Exercise directions » Copy the records below exactly, leaving out any pictures.

Stored items from a collection:
--- START ---

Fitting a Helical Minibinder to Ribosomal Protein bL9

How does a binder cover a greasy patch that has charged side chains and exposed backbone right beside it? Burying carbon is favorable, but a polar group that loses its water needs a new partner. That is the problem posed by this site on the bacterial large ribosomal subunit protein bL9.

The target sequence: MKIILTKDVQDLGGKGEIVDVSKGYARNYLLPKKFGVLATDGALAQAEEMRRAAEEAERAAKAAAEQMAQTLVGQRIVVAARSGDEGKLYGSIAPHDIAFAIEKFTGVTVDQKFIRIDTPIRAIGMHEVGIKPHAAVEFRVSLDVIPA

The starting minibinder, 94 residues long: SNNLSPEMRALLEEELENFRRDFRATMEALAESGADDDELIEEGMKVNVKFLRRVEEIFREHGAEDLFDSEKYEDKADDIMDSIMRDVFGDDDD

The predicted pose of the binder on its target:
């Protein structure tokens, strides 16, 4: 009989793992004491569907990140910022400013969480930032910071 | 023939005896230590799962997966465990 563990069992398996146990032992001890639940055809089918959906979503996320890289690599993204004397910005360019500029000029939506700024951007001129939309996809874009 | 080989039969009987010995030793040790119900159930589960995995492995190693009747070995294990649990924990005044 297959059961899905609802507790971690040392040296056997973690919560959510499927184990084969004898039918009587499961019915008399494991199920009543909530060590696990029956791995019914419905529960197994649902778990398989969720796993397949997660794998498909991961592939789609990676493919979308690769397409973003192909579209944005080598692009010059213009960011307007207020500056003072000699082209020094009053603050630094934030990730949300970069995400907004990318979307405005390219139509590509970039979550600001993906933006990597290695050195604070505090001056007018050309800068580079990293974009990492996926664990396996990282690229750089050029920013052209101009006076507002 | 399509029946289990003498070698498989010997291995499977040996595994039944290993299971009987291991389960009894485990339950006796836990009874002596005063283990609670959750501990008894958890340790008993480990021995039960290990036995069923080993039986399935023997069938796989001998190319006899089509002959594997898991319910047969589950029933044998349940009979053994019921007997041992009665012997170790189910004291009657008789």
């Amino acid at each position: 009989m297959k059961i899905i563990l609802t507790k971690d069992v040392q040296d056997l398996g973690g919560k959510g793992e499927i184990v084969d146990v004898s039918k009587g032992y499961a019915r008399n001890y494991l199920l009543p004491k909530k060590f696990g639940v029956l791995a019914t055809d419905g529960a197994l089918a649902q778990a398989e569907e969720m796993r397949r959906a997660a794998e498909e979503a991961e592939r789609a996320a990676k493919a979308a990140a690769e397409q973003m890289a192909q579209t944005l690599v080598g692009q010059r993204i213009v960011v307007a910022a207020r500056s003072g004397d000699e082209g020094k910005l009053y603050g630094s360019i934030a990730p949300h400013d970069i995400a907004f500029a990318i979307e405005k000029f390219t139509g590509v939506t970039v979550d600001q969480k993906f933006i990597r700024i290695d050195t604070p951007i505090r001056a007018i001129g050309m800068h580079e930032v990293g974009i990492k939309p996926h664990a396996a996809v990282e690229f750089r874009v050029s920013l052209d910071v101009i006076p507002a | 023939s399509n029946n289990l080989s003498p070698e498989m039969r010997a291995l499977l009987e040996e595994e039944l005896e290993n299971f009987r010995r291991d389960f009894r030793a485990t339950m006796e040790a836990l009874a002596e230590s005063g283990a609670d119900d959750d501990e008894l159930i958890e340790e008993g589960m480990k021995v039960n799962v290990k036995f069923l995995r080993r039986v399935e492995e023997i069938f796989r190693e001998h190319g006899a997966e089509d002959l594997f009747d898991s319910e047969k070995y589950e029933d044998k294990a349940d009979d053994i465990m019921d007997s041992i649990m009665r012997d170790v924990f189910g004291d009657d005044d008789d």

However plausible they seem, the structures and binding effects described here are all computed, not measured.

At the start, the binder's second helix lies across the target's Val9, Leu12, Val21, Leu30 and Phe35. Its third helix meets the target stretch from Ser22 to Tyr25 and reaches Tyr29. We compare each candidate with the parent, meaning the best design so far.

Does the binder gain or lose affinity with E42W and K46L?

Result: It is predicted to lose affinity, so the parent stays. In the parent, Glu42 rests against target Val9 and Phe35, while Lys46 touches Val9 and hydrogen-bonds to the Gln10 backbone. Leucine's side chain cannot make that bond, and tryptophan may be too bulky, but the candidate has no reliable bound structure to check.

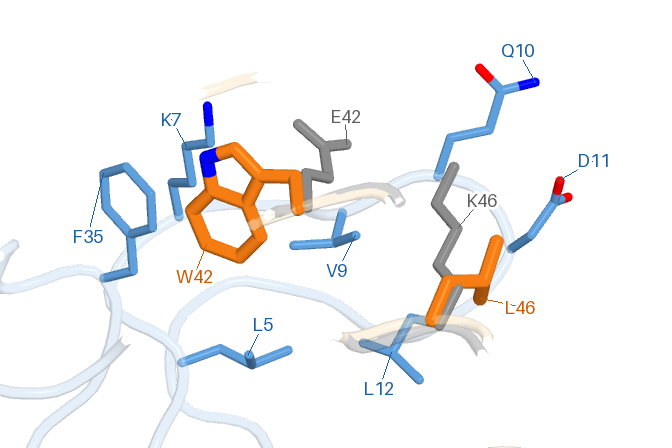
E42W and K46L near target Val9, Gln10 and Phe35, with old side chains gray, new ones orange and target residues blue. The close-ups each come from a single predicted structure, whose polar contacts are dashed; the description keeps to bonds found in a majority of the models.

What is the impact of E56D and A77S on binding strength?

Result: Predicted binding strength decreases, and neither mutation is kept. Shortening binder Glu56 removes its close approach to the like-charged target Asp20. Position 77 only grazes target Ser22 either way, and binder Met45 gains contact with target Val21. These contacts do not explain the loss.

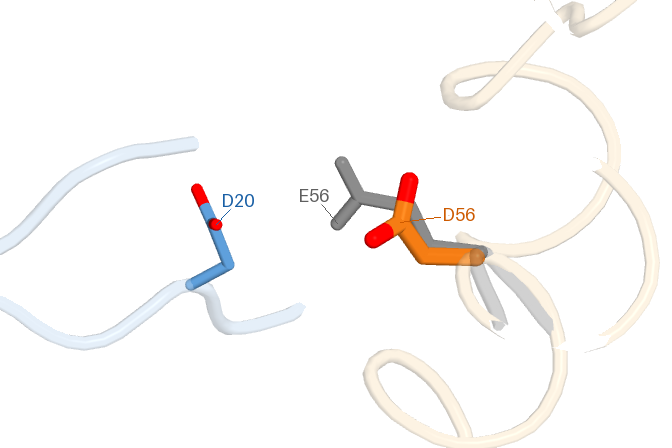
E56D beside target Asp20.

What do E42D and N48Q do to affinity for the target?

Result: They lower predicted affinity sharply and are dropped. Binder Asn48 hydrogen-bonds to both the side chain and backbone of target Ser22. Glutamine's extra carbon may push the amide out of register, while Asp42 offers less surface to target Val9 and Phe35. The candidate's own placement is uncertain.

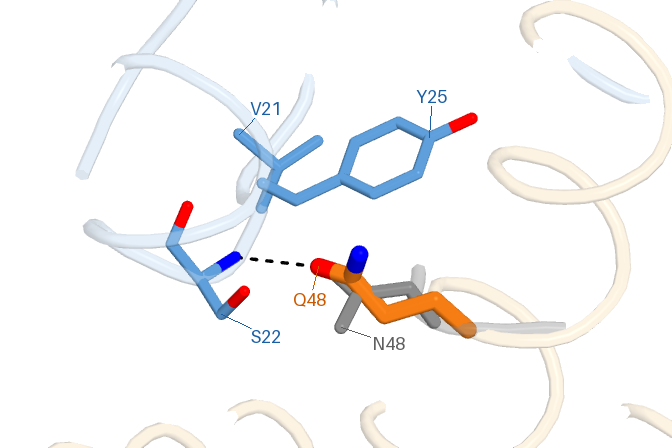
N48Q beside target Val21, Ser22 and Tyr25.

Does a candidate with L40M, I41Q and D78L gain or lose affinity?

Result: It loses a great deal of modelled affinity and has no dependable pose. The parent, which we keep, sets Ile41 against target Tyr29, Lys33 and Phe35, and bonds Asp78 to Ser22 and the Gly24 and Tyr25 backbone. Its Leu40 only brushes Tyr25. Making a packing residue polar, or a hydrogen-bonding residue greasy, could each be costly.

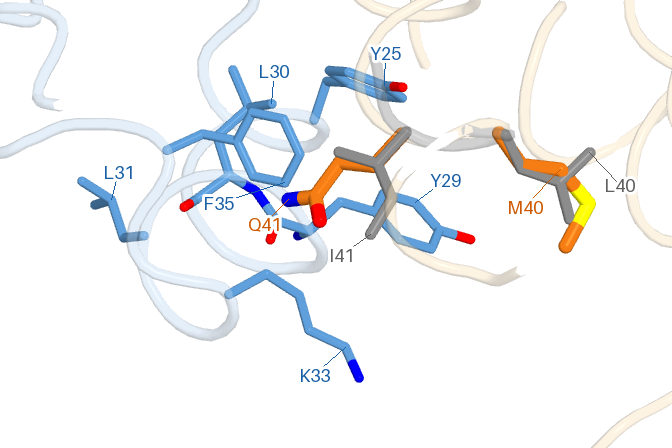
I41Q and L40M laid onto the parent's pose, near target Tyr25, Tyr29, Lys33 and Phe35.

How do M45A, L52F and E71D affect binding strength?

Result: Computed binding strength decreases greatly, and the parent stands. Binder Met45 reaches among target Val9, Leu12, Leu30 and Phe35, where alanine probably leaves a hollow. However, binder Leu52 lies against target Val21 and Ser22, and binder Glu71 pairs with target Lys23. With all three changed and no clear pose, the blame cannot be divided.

--- END ---

Solved problem »
Fitting a Helical Minibinder to Ribosomal Protein bL9

How does a binder cover a greasy patch that has charged side chains and exposed backbone right beside it? Burying carbon is favorable, but a polar group that loses its water needs a new partner. That is the problem posed by this site on the bacterial large ribosomal subunit protein bL9.

The target sequence: MKIILTKDVQDLGGKGEIVDVSKGYARNYLLPKKFGVLATDGALAQAEEMRRAAEEAERAAKAAAEQMAQTLVGQRIVVAARSGDEGKLYGSIAPHDIAFAIEKFTGVTVDQKFIRIDTPIRAIGMHEVGIKPHAAVEFRVSLDVIPA

The starting minibinder, 94 residues long: SNNLSPEMRALLEEELENFRRDFRATMEALAESGADDDELIEEGMKVNVKFLRRVEEIFREHGAEDLFDSEKYEDKADDIMDSIMRDVFGDDDD

The predicted pose of the binder on its target:
């Protein structure tokens, strides 16, 4: 009989793992004491569907990140910022400013969480930032910071 | 023939005896230590799962997966465990 563990069992398996146990032992001890639940055809089918959906979503996320890289690599993204004397910005360019500029000029939506700024951007001129939309996809874009 | 080989039969009987010995030793040790119900159930589960995995492995190693009747070995294990649990924990005044 297959059961899905609802507790971690040392040296056997973690919560959510499927184990084969004898039918009587499961019915008399494991199920009543909530060590696990029956791995019914419905529960197994649902778990398989969720796993397949997660794998498909991961592939789609990676493919979308690769397409973003192909579209944005080598692009010059213009960011307007207020500056003072000699082209020094009053603050630094934030990730949300970069995400907004990318979307405005390219139509590509970039979550600001993906933006990597290695050195604070505090001056007018050309800068580079990293974009990492996926664990396996990282690229750089050029920013052209101009006076507002 | 399509029946289990003498070698498989010997291995499977040996595994039944290993299971009987291991389960009894485990339950006796836990009874002596005063283990609670959750501990008894958890340790008993480990021995039960290990036995069923080993039986399935023997069938796989001998190319006899089509002959594997898991319910047969589950029933044998349940009979053994019921007997041992009665012997170790189910004291009657008789």
């Amino acid at each position: 009989m297959k059961i899905i563990l609802t507790k971690d069992v040392q040296d056997l398996g973690g919560k959510g793992e499927i184990v084969d146990v004898s039918k009587g032992y499961a019915r008399n001890y494991l199920l009543p004491k909530k060590f696990g639940v029956l791995a019914t055809d419905g529960a197994l089918a649902q778990a398989e569907e969720m796993r397949r959906a997660a794998e498909e979503a991961e592939r789609a996320a990676k493919a979308a990140a690769e397409q973003m890289a192909q579209t944005l690599v080598g692009q010059r993204i213009v960011v307007a910022a207020r500056s003072g004397d000699e082209g020094k910005l009053y603050g630094s360019i934030a990730p949300h400013d970069i995400a907004f500029a990318i979307e405005k000029f390219t139509g590509v939506t970039v979550d600001q969480k993906f933006i990597r700024i290695d050195t604070p951007i505090r001056a007018i001129g050309m800068h580079e930032v990293g974009i990492k939309p996926h664990a396996a996809v990282e690229f750089r874009v050029s920013l052209d910071v101009i006076p507002a | 023939s399509n029946n289990l080989s003498p070698e498989m039969r010997a291995l499977l009987e040996e595994e039944l005896e290993n299971f009987r010995r291991d389960f009894r030793a485990t339950m006796e040790a836990l009874a002596e230590s005063g283990a609670d119900d959750d501990e008894l159930i958890e340790e008993g589960m480990k021995v039960n799962v290990k036995f069923l995995r080993r039986v399935e492995e023997i069938f796989r190693e001998h190319g006899a997966e089509d002959l594997f009747d898991s319910e047969k070995y589950e029933d044998k294990a349940d009979d053994i465990m019921d007997s041992i649990m009665r012997d170790v924990f189910g004291d009657d005044d008789d």

However plausible they seem, the structures and binding effects described here are all computed, not measured.

At the start, the binder's second helix lies across the target's Val9, Leu12, Val21, Leu30 and Phe35. Its third helix meets the target stretch from Ser22 to Tyr25 and reaches Tyr29. We compare each candidate with the parent, meaning the best design so far.

Does the binder gain or lose affinity with E42W and K46L?

Result: It is predicted to lose affinity, so the parent stays. In the parent, Glu42 rests against target Val9 and Phe35, while Lys46 touches Val9 and hydrogen-bonds to the Gln10 backbone. Leucine's side chain cannot make that bond, and tryptophan may be too bulky, but the candidate has no reliable bound structure to check.

E42W and K46L near target Val9, Gln10 and Phe35, with old side chains gray, new ones orange and target residues blue. The close-ups each come from a single predicted structure, whose polar contacts are dashed; the description keeps to bonds found in a majority of the models.

What is the impact of E56D and A77S on binding strength?

Result: Predicted binding strength decreases, and neither mutation is kept. Shortening binder Glu56 removes its close approach to the like-charged target Asp20. Position 77 only grazes target Ser22 either way, and binder Met45 gains contact with target Val21. These contacts do not explain the loss.

E56D beside target Asp20.

What do E42D and N48Q do to affinity for the target?

Result: They lower predicted affinity sharply and are dropped. Binder Asn48 hydrogen-bonds to both the side chain and backbone of target Ser22. Glutamine's extra carbon may push the amide out of register, while Asp42 offers less surface to target Val9 and Phe35. The candidate's own placement is uncertain.

N48Q beside target Val21, Ser22 and Tyr25.

Does a candidate with L40M, I41Q and D78L gain or lose affinity?

Result: It loses a great deal of modelled affinity and has no dependable pose. The parent, which we keep, sets Ile41 against target Tyr29, Lys33 and Phe35, and bonds Asp78 to Ser22 and the Gly24 and Tyr25 backbone. Its Leu40 only brushes Tyr25. Making a packing residue polar, or a hydrogen-bonding residue greasy, could each be costly.

I41Q and L40M laid onto the parent's pose, near target Tyr25, Tyr29, Lys33 and Phe35.

How do M45A, L52F and E71D affect binding strength?

Result: Computed binding strength decreases greatly, and the parent stands. Binder Met45 reaches among target Val9, Leu12, Leu30 and Phe35, where alanine probably leaves a hollow. However, binder Leu52 lies against target Val21 and Ser22, and binder Glu71 pairs with target Lys23. With all three changed and no clear pose, the blame cannot be divided.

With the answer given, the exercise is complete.